Кажется, для Джеймса в написании прологов и эпилогов заключалась большая часть удовольствия от всех театральных затей. Пролог он посвятил Рождеству и его веселым традициям, «завезенным к нам с жизнерадостных французских берегов» — галантный поклон в сторону Элизы и графа, — традициям, злобно прерванным «Кромвелем и его бандой», которые нашли «рождественский пирог невыносимо папистским». После Рождества состоялось еще два представления «Чуда», а за ними последовала — вот каков был энтузиазм! — еще одна старая комедия, «Шансы»[45]. Ну а в довершение они все-таки поставили «Светское общество», и Элиза получила возможность сыграть мисс Титтап.
Театральная лихорадка захватила всех и безраздельно царила в доме.
Спектакли предназначались для развлечения друзей и соседей, но ведь всем известно, что наибольшее удовольствие получают сами участники и все самое увлекательное всегда происходит за кулисами.

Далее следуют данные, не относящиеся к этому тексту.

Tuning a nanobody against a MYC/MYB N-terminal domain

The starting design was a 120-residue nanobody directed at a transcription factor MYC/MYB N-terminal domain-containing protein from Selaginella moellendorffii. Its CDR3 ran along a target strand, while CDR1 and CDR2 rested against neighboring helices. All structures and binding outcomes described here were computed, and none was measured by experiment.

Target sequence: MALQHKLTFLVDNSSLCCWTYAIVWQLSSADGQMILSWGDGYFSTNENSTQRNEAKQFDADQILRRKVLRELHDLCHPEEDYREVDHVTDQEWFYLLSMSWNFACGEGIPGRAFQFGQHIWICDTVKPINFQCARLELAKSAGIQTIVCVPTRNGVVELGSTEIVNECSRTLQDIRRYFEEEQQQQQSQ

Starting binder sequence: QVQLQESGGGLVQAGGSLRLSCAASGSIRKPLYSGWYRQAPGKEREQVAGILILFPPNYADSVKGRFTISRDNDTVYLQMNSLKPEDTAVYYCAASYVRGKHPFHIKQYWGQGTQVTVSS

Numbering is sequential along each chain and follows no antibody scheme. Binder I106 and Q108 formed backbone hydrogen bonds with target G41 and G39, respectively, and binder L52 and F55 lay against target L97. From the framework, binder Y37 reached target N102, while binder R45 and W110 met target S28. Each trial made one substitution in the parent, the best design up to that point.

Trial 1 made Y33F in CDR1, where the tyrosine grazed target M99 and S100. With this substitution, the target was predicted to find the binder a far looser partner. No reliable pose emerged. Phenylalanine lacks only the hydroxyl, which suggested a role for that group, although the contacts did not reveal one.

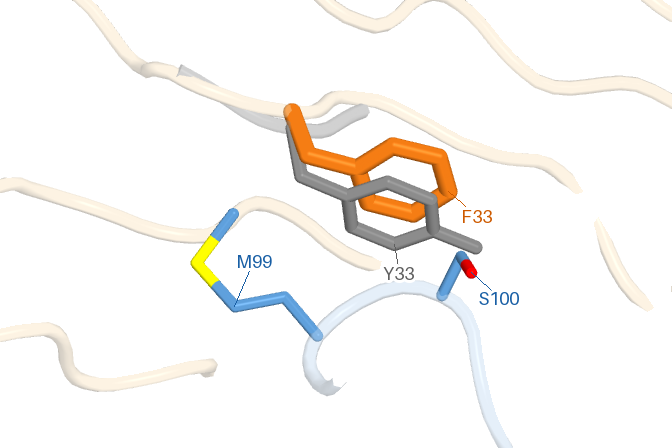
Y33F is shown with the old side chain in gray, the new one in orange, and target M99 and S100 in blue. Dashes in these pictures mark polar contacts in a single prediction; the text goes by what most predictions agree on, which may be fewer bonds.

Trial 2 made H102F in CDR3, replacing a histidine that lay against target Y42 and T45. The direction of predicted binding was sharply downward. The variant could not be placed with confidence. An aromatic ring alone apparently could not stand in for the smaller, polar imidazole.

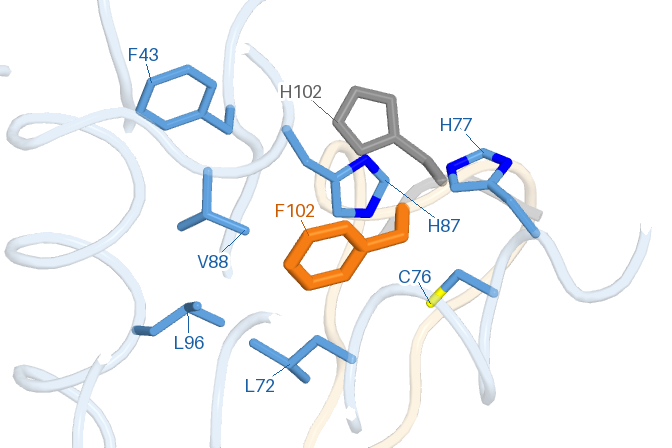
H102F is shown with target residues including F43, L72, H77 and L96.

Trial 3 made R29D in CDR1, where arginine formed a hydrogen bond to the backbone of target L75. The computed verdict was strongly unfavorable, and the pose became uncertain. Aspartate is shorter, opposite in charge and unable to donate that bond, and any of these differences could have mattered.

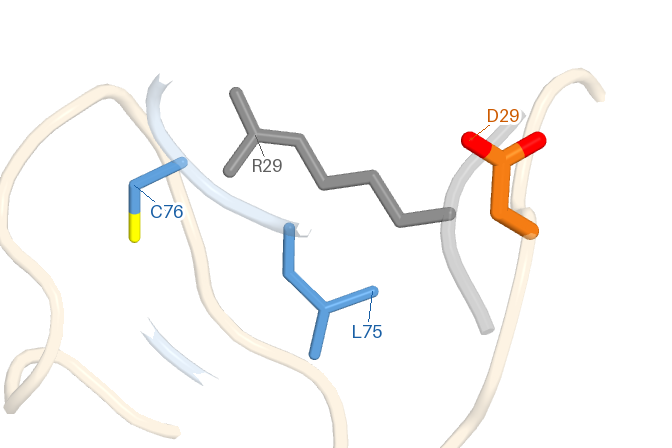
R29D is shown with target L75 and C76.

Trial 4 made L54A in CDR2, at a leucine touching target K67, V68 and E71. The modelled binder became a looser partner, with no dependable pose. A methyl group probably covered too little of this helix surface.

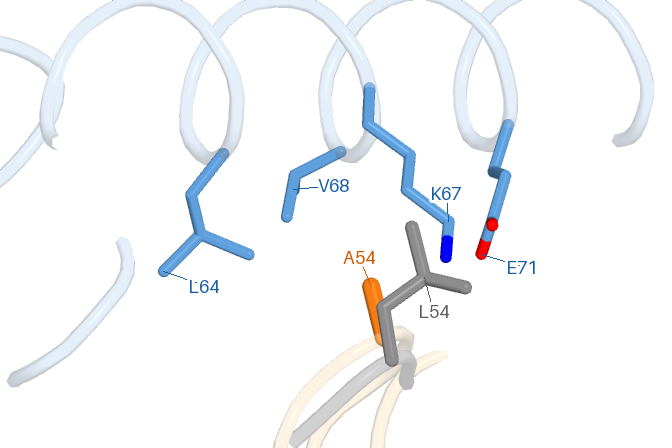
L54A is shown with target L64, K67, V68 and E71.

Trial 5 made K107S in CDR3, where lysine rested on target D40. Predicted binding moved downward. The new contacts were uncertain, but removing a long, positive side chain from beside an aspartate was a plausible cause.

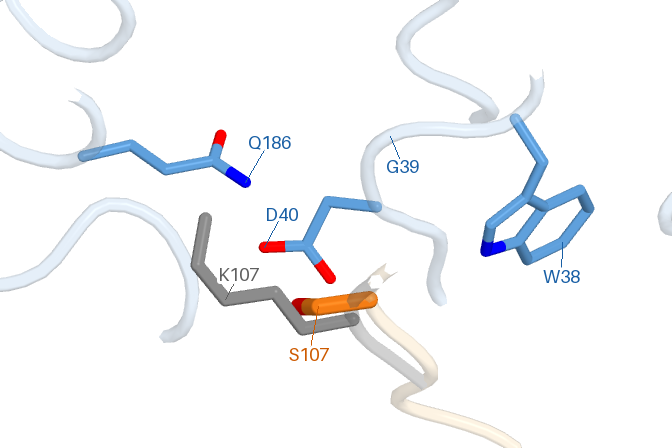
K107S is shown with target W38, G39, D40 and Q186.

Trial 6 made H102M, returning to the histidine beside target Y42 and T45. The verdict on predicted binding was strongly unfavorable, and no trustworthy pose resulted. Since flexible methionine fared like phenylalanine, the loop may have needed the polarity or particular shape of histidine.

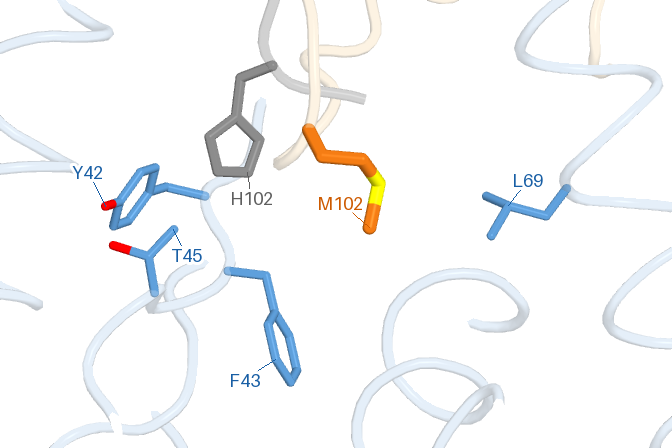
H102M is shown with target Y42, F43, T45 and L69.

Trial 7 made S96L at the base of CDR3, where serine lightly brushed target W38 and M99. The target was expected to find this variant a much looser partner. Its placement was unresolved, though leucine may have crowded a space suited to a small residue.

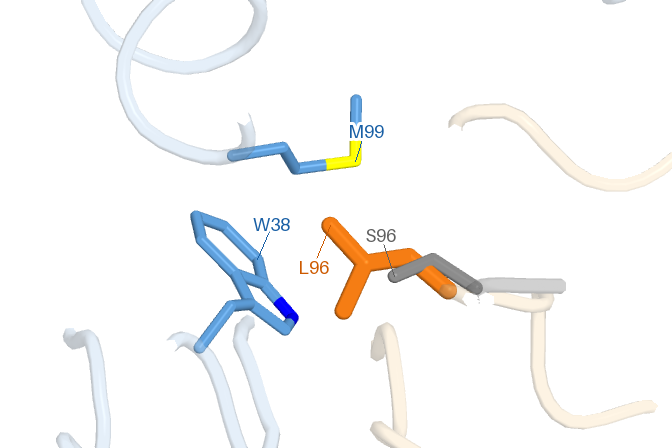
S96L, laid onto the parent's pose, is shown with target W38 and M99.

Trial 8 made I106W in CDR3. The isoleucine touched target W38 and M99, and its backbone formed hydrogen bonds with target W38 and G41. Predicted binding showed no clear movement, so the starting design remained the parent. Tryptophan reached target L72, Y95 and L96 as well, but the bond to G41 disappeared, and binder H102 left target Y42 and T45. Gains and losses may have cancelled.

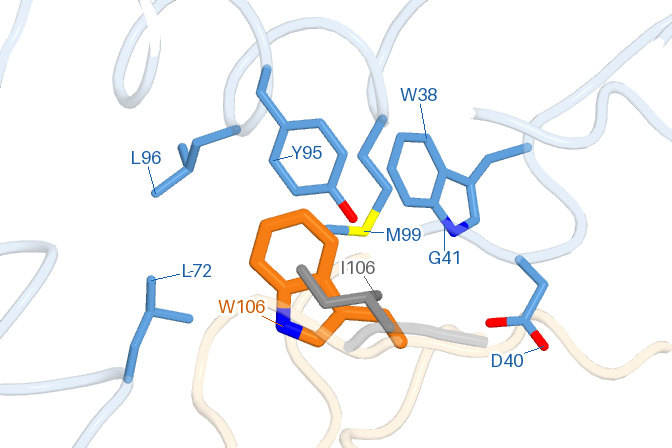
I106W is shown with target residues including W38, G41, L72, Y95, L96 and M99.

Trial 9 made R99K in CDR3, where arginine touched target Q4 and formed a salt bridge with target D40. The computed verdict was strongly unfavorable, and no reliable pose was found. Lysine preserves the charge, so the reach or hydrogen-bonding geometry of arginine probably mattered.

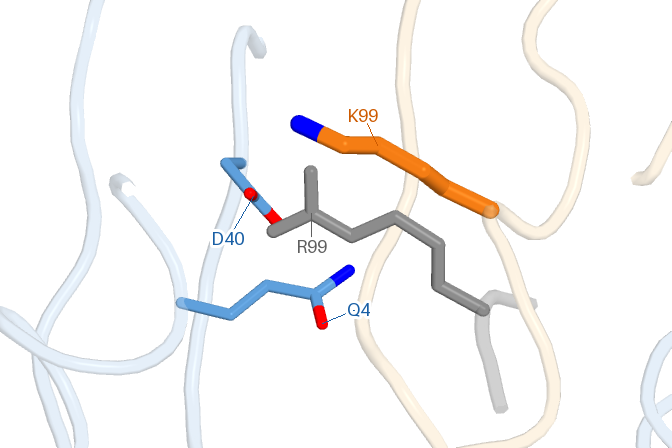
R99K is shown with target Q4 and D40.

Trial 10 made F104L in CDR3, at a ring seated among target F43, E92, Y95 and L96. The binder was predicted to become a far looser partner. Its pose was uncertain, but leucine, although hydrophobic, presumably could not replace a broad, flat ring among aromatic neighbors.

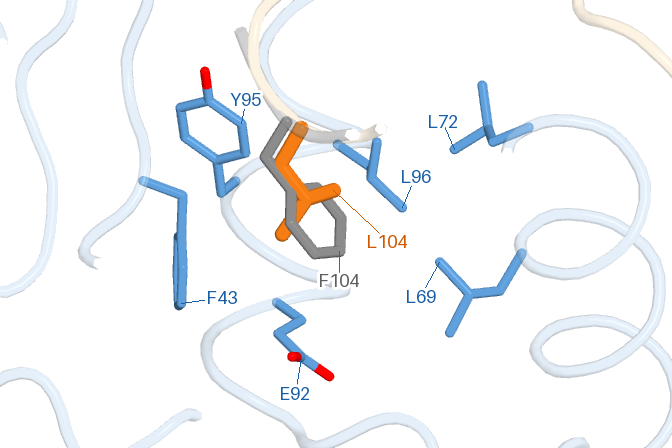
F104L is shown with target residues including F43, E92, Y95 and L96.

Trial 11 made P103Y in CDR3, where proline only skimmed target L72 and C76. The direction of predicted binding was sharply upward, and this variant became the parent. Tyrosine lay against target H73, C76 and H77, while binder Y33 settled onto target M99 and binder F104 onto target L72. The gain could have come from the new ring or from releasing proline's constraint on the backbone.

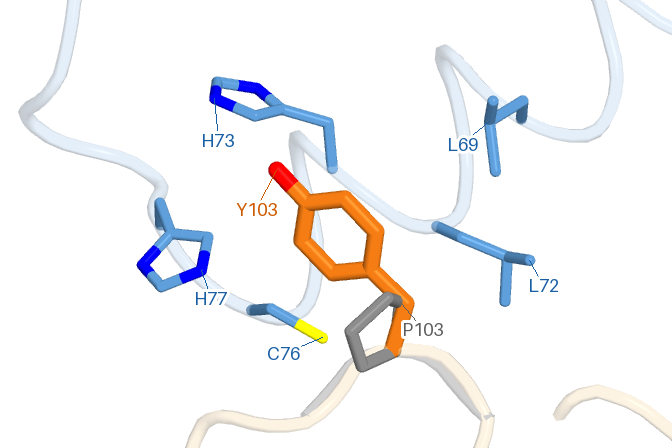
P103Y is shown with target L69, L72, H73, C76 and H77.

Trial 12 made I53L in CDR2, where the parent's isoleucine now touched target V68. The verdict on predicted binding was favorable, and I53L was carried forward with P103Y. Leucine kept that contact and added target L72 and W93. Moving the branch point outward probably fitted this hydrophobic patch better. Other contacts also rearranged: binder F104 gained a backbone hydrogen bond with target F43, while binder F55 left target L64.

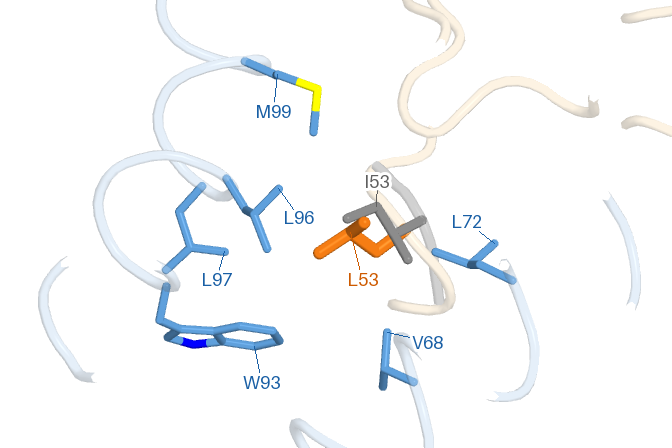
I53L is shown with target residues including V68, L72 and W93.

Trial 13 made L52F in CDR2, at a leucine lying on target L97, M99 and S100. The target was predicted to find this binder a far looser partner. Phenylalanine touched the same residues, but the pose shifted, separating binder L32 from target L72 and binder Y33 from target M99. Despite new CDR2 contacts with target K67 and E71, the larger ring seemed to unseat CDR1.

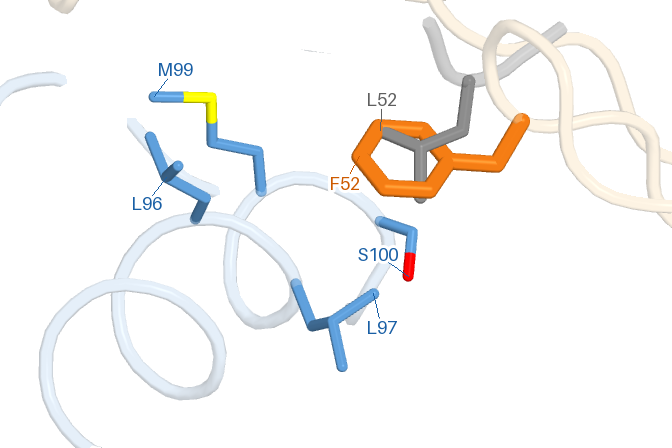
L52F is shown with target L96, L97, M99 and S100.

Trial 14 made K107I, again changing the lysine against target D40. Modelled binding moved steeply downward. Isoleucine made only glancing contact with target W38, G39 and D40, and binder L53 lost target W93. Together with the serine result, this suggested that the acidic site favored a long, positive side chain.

Оба брата, и Генри, и Джеймс, были очарованы Элизой: первый считал, что имеет уже некоторые «права» на нее, на стороне второго был возраст — на пять лет старше. Конечно, кузина была замужем и распри из-за нее были неуместны… Но Элиза, по собственному признанию, любила пофлиртовать и пококетничать и, как осторожно выразится в своих мемуарах сын Джеймса спустя восемьдесят лет, «была дамой… изысканной и искушенной более во французском, чем в английском духе»[46]. Младшая сестра наблюдала споры братьев вокруг распределения ролей, костюмов и репетиций. Спустя какое-то время Джейн написала собственную пьесу и посвятила ее Джеймсу, начав текст словами: «С робостью вверяю вашему вниманию и попечительству нижеследующую драму, хоть она и значительно уступает таким прославленным пьесам, как „Школа ревности“ и „Человек, вернувшийся из странствий“». Интересно, о чем она думала?